Il reggino Filippo Lombardo è l'influencer più seguito della Calabria: moda, social e non solo

Sul suo profilo Instagram conta 534 mila follower sogna che "La Calabria abbatta i pregiudizi su chi lavora con la moda e i social"

Filippo Lombardo

Il livello di importanza di una persona, è dettato dal coefficiente di follower sui suoi account Instagram o Facebook. Ma, non è tutto male quel che è social. Infatti, grazie ai questo mezzo, molti giovani  che hanno bisogno di esprimersi e, magari, far conoscere se stessi in un mondo dove, l’omologazione la fa da padrona, può aiutarli a valicare i confini nazionali, o semplicemente regionali ed essere ovunque senza troppo sforzo. 

Almeno, noi crediamo sia così, invece non lo è. Ne abbiamo parlato con chi,  con i social e l’immagine ci lavora. E’ stato eletto dal magazine online “Chi è”  l’influencer più seguito in Calabria, lui è: Filippo Lombardo. Classe ’93 Filippo, dopo aver lavorato come modello a Milano, spinto dagli amici ha deciso di aprire Filomstyle, il suo fashion blog e inizia così la sua avventura.

La formula del blog, però, ci confessa Filippo “risultava troppo impegnativa, perché, avendo due aziende da gestire il tempo mi mancava”. Filippo, infatti, nonostante la sua intensa attività di influencer e la sua giovane età, non si è fatto fuorviare dal fatato mondo del lavoro ‘virutale’ ed ha ben pensato di costruirsi, in parallelo, la sua strada.

Ha infatti all’attivo due aziende di calcestruzzo in Calabria e in Romania. Chiuso il blog, Filippo Lombardo, decide che Instagram era più adatto alle sue esigenze. “Inizialmente è stata una ‘prova’, per cosi dire, poi ho notato che la gente mi seguiva, mi chiedeva informazioni su cosa indossassi, quali erano i brand che preferivo e, man mano, il numero di persone che mi seguivano aumentava”.
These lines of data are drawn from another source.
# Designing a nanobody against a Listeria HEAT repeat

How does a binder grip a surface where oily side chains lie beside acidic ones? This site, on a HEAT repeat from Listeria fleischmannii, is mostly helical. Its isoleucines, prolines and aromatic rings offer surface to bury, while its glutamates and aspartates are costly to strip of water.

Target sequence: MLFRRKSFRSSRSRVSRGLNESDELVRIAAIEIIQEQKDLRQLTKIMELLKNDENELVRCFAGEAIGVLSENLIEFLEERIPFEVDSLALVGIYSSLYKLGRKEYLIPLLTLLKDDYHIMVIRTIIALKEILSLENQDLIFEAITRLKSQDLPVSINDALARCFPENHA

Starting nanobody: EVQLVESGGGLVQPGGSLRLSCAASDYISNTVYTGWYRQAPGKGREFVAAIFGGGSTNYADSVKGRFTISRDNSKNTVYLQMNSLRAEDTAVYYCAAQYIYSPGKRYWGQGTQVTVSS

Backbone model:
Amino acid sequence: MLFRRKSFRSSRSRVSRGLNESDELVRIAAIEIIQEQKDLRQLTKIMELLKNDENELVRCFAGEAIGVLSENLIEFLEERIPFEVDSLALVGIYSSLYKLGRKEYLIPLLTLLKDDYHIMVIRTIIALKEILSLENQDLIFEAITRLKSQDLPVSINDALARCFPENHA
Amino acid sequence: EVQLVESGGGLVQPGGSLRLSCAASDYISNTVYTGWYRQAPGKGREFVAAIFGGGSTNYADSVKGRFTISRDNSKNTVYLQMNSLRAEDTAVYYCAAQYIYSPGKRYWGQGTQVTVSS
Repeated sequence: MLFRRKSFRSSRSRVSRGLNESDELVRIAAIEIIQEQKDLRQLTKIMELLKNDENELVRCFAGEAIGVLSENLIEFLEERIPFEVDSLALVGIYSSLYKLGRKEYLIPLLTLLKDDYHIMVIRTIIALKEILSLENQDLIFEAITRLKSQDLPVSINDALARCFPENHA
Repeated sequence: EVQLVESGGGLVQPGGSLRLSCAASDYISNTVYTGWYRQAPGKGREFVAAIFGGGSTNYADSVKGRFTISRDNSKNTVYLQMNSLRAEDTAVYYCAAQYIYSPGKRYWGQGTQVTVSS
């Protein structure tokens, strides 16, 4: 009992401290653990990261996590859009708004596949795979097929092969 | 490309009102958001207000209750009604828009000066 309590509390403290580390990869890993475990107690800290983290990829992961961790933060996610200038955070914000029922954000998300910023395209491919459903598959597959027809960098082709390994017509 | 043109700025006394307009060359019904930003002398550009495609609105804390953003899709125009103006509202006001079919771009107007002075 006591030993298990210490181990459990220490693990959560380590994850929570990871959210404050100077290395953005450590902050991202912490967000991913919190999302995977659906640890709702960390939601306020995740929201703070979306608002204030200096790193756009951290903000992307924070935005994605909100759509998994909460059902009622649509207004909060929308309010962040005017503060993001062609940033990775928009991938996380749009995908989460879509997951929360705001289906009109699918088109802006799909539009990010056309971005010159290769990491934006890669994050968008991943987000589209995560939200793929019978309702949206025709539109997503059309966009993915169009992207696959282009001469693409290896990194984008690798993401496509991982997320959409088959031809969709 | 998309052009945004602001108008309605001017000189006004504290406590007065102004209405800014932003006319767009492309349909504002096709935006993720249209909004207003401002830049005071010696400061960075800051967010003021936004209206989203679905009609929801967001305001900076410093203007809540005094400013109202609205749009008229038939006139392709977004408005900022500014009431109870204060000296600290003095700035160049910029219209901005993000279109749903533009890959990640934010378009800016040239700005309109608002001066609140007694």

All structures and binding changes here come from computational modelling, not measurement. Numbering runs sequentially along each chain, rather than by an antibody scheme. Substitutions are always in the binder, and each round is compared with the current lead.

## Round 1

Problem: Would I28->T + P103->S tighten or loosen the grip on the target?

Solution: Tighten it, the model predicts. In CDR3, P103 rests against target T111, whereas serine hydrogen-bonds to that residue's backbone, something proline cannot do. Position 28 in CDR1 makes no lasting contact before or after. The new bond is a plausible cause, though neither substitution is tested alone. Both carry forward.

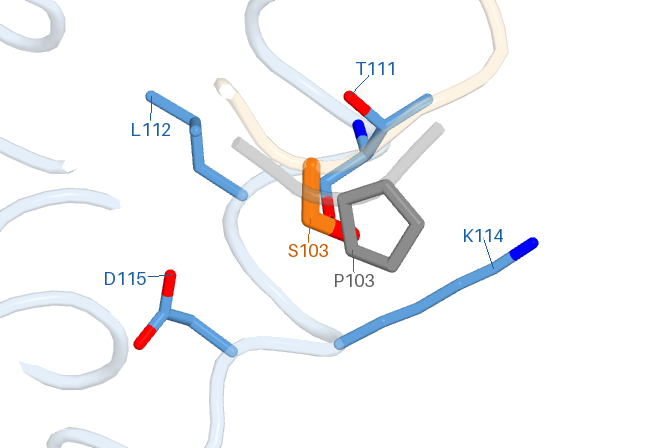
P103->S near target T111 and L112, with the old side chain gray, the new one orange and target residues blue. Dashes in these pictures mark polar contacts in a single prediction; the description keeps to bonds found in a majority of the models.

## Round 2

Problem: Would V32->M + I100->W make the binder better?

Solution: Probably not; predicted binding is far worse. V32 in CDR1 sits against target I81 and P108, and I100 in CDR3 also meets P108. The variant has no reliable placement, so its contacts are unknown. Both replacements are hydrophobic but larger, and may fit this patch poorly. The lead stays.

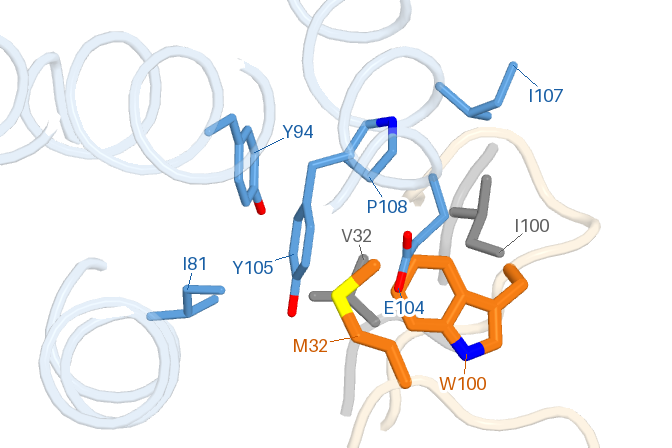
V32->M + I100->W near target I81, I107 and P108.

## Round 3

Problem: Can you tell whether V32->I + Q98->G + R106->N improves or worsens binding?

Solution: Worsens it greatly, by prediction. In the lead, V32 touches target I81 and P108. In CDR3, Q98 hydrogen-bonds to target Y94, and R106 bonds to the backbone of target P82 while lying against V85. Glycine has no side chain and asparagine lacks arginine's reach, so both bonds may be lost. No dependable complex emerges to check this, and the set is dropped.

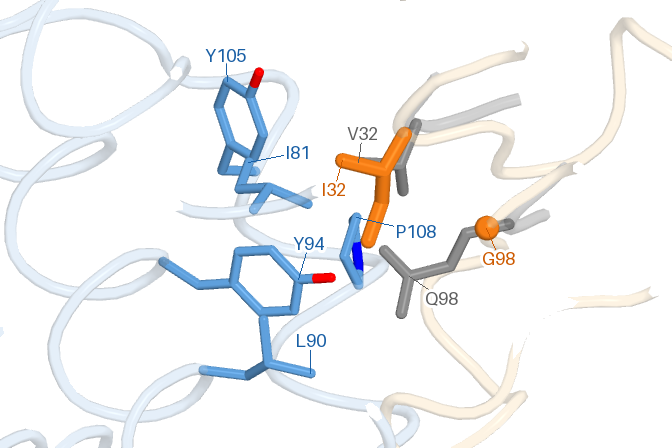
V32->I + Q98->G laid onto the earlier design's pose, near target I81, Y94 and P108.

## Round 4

È aumentato tanto da arrivare a contare 534 mila follower. Ma non è tutto così semplice come sembra. “Sembra facile – ci racconta Lombardo - ma così non è. E’ un mondo che si basa sull’apparenza ma di leggero c’è poco. Se si vuole intraprendere questo ‘mestiere’, bisogna investire principalmente su se stessi. Devi essere sempre pronto, devi organizzare il tutto nel dettaglio, con te devi avere sempre qualcuno che ti segue, che faccia le foto, che curi la comunicazione. Tutto questo sempre se, vuoi far seriamente questo lavoro”. Ma com’è fare e, nel suo caso, riuscire a lavorare con la moda in Calabria? “Calabria e moda, non è un binomio che va proprio a braccetto, ancora.

È difficile fare questo, qui. C’è ancora un forte pregiudizio, molti sono infatti i commenti negativi. Ci stà, fa parte del gioco. Accetto sia quello che i commenti positivi. Sono fiducioso che questo tipo di atteggiamento e pensiero possa cambiare. Lo spero vivamente”. Lavorando con i social, come spiega Filippo, è possibile incappare negli haters e, anche ad un adulto fanno male i commenti poco carini, se così li vogliamo definire, altra questione è se, dietro il pc si trova un ragazzino/a che magari, ancora, non ha la forza per gestire l’attacco. 

Lombardo, su questo tema, nonostante faccia parte di questo mondo è molto netto e categorico: “Io non condivido l’idea di far gestire o aprire un profilo social ad un ragazzino senza che ci sia la supervisione di un genitore. È un mondo si bellissimo ma, anche, pieno di insidie. A mio figlio non farei mai aprire un profilo in autonomia, proprio perché conosco questo mondo, dico che se ne deve fare buon uso e non con leggerezza”.

Cosa diresti a chi vuole intraprendere il tuto stesso percorso? "L’importante è farlo con consapevolezza, mai esagerare, l’importante è, questo è un mio motto, sentirsi a proprio agio con ciò che si indossa e poi tutto viene da se”.